Untuk pemda di Indonesia, klasifikasi belanja secara ekonomi dibagi kedalam 10
(sepuluh) jenis, yaitu belanja pegawai, barang dan jasa, modal, belanja bunga,
belanja subsidi, belanja hibah, belanja bantuan sosial, belanja bagi hasil kpd
Prop/Kab/Kota dan Pemdes, belanja bantuan keuangan kpd Prop/Kab/Kota dan
Pemdes, dan belanja tidak terduga. Belanja pegawai, barang jasa dan modal
merupakan tiga jenis belanja dengan persentase terbesar dibanding jenis belanja
lainnya. Oleh karena itu, dalam bagian ini belanja berdasar klasifikasi ekonomi
dibagi kedalam 4 kelompok yaitu belanja pegawai, barang jasa, modal dan
lain-lain.
3. Surplus/Defisit. Pada bagian ini ditunjukkan
aktual pendapatan, belanja dan surplus/defisit dalam periode 5 (lima) tahun.

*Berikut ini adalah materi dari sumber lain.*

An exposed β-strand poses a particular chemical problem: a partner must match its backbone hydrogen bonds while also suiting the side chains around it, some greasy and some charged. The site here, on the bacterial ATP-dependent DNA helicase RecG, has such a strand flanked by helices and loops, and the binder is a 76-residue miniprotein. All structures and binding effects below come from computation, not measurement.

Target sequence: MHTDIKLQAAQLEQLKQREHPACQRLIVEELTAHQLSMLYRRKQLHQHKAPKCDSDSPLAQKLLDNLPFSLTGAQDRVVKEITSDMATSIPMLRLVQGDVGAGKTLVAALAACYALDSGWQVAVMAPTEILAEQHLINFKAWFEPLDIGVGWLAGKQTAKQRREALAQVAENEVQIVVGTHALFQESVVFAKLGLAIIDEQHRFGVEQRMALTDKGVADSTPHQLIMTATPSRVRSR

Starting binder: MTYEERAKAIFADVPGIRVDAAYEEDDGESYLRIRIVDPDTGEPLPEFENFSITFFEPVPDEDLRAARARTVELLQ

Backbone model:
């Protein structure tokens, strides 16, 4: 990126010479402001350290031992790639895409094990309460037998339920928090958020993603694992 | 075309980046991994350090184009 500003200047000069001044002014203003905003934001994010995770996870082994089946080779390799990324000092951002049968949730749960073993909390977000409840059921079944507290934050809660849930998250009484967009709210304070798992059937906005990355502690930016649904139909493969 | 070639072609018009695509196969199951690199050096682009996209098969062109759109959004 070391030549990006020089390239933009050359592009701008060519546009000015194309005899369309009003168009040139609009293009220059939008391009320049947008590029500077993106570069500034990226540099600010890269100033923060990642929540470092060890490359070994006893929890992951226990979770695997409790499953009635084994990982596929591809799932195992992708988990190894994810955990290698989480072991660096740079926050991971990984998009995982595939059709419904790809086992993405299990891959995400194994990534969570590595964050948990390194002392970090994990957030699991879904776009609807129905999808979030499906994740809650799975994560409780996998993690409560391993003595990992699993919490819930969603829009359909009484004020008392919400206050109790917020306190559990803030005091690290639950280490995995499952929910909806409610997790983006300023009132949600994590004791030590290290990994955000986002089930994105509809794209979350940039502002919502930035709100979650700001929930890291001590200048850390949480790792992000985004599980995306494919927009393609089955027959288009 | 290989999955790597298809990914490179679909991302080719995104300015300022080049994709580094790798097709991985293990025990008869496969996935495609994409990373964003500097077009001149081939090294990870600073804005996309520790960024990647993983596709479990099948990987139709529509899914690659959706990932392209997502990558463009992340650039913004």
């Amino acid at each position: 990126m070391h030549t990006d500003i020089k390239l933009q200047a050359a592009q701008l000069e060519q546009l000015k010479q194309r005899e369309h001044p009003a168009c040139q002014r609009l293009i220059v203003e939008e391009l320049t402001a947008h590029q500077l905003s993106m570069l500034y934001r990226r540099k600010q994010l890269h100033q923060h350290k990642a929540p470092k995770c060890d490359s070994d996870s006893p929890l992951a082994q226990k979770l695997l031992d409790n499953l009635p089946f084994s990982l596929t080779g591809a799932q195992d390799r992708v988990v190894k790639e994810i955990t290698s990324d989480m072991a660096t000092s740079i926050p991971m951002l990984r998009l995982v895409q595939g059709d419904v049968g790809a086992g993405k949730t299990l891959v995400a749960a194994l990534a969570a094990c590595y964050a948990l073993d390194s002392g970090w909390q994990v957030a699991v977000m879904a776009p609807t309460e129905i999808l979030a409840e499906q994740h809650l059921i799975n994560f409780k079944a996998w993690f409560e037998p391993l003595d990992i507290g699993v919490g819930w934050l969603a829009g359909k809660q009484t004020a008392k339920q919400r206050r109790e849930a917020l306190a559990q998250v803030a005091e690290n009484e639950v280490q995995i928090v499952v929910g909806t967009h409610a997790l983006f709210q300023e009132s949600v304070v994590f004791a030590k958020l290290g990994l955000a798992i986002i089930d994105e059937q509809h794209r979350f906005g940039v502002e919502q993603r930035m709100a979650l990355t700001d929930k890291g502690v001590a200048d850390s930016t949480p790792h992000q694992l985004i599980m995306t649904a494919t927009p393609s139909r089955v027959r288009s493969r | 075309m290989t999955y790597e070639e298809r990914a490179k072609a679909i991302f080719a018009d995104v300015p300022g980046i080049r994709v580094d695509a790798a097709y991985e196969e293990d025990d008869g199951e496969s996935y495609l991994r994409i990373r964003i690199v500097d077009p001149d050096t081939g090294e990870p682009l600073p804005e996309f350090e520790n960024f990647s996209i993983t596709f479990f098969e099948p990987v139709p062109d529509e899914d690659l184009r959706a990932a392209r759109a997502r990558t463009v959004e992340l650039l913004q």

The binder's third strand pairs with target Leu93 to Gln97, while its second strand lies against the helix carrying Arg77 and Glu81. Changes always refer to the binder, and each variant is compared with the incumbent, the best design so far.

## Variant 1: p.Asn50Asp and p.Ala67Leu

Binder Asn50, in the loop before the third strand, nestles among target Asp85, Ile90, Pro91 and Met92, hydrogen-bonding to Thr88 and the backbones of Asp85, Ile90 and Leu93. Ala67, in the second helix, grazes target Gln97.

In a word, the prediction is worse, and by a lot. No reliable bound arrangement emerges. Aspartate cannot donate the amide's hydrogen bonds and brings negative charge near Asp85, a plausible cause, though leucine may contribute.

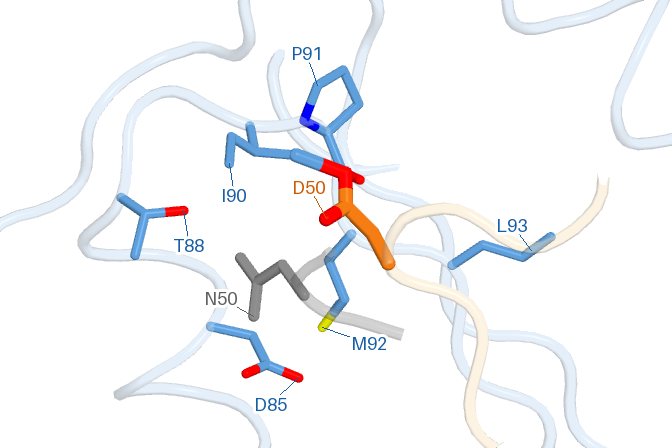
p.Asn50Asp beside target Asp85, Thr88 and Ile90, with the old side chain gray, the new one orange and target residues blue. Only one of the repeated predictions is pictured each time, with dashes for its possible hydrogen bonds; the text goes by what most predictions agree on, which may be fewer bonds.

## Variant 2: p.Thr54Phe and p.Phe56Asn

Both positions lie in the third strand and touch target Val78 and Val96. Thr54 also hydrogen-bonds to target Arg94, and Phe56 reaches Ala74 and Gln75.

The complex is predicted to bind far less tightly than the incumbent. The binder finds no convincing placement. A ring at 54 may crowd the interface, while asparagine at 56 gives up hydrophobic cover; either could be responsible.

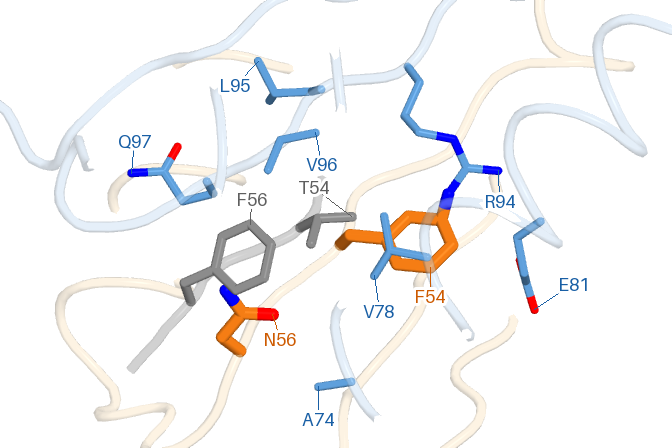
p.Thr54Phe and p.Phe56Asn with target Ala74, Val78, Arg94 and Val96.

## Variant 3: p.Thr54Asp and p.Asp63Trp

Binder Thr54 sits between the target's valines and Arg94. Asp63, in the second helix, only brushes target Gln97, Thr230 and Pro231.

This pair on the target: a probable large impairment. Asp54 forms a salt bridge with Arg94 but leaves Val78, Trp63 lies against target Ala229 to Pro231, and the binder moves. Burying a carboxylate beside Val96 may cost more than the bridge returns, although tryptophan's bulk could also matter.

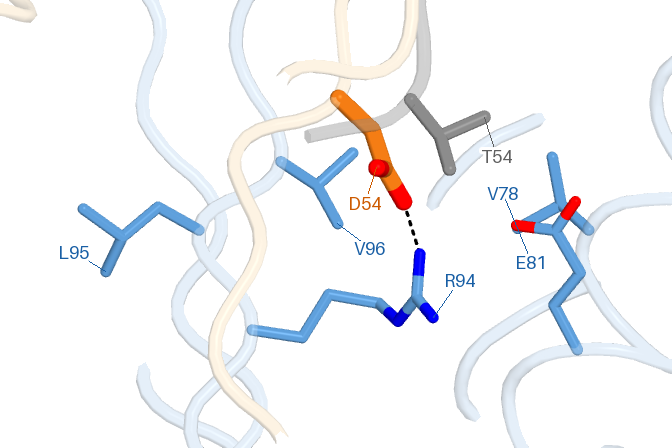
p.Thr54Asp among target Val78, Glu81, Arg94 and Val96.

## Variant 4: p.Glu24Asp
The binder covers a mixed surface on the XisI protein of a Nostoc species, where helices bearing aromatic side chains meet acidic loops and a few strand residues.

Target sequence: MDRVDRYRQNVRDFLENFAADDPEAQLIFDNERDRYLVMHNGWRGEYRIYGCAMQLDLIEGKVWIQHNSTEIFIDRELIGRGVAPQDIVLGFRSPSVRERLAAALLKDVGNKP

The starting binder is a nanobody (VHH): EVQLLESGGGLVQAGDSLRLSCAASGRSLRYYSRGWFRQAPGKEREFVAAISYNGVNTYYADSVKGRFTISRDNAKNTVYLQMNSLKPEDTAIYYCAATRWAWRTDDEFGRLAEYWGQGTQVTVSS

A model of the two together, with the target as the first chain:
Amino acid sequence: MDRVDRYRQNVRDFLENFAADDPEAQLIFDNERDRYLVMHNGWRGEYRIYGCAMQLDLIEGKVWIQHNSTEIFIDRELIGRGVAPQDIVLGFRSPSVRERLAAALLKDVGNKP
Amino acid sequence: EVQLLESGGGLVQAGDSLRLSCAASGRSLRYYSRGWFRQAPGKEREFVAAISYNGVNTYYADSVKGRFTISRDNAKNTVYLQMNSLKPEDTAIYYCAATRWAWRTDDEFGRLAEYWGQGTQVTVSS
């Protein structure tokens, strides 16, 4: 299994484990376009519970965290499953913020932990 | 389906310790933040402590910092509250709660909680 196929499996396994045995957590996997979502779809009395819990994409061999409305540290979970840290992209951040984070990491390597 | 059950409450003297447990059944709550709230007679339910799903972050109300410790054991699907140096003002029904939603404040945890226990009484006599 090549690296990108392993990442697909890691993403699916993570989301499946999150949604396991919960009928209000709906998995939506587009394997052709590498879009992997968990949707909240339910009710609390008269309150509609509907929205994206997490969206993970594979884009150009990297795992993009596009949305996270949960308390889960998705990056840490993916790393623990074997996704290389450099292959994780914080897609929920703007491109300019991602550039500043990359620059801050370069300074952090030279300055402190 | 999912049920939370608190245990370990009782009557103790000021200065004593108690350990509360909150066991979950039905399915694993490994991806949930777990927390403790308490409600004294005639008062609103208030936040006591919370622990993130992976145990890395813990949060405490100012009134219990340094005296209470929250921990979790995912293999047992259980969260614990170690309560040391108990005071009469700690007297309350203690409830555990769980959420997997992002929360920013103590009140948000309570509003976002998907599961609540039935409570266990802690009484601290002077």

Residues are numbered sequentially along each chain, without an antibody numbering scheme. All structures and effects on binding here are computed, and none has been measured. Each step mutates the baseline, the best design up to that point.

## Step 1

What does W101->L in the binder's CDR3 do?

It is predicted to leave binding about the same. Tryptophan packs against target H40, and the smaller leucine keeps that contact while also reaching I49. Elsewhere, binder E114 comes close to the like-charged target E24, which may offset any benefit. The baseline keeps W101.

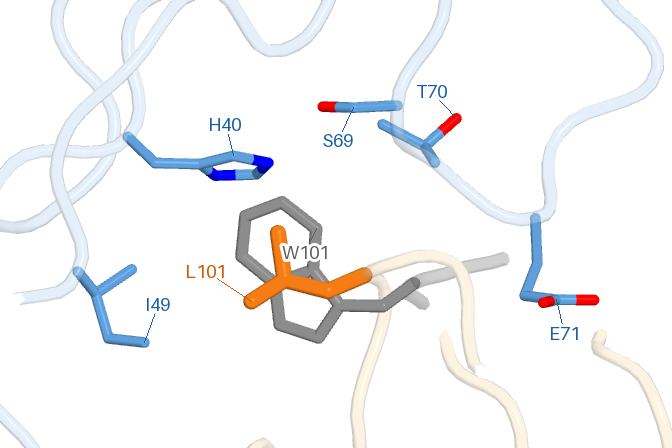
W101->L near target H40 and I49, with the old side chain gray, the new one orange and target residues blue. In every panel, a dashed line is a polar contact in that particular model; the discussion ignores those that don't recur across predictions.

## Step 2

Pada dasarnya, dari bagian ini dapat terlihat “surplus dan defisit” secara
nasional. Namun, tidak seperti private sector, surplus yang besar tidak
diharapkan terjadi karena hal ini dapat mengindikasikan bahwa pemerintah daerah
tidak memberikan pelayanan publik secara optimal dalam beberapa hal.
4. Pembiayaan. Pos ini menggambarkan transaksi
keuangan pemda yang dimaksudkan untuk menutup selisih antara Pendapatan dan
Belanja Daerah. Jika Pendapatan lebih kecil dari belanja maka terjadi defisit
dan akan ditutupi dengan penerimaan pembiayaan, begitu juga sebaliknya.
LATAR BELAKANG
Pengertian APBD
APBD adalah suatu
rancangan keuangan tahunan daerah yang ditetapkan berdasarkan peraturan daerah
tentang Anggaran Pendapatan dan Belanja Daerah. Seperti halnya dengan APBN,
rencana APBD diajukan setiap tahun oleh pemerintah daerah kepada DPRD untuk
dibahas dan kemudian disahkan sebagai peraturan daerah.
Fungsi
APBD
Pada Peraturan menteri
dalam Negeri Nomor 13 Thn 2006 menyatakan bahwa APBD
mempunyai beberapa fungsi antara lain sebagai berikut:
- Fungsi otorisasi.Anggaran daerah tersebut menjadi dasar untuk dapat melaksanakan pendapatan serta belanja daerah ditahun bersangkutan
- Fungsi perencanaan.Anggaran daerah tersebut menjadi suatu pedoman bagi manajemen didalam merencanakan suatu kegiatan pada tahun yang bersangkutan.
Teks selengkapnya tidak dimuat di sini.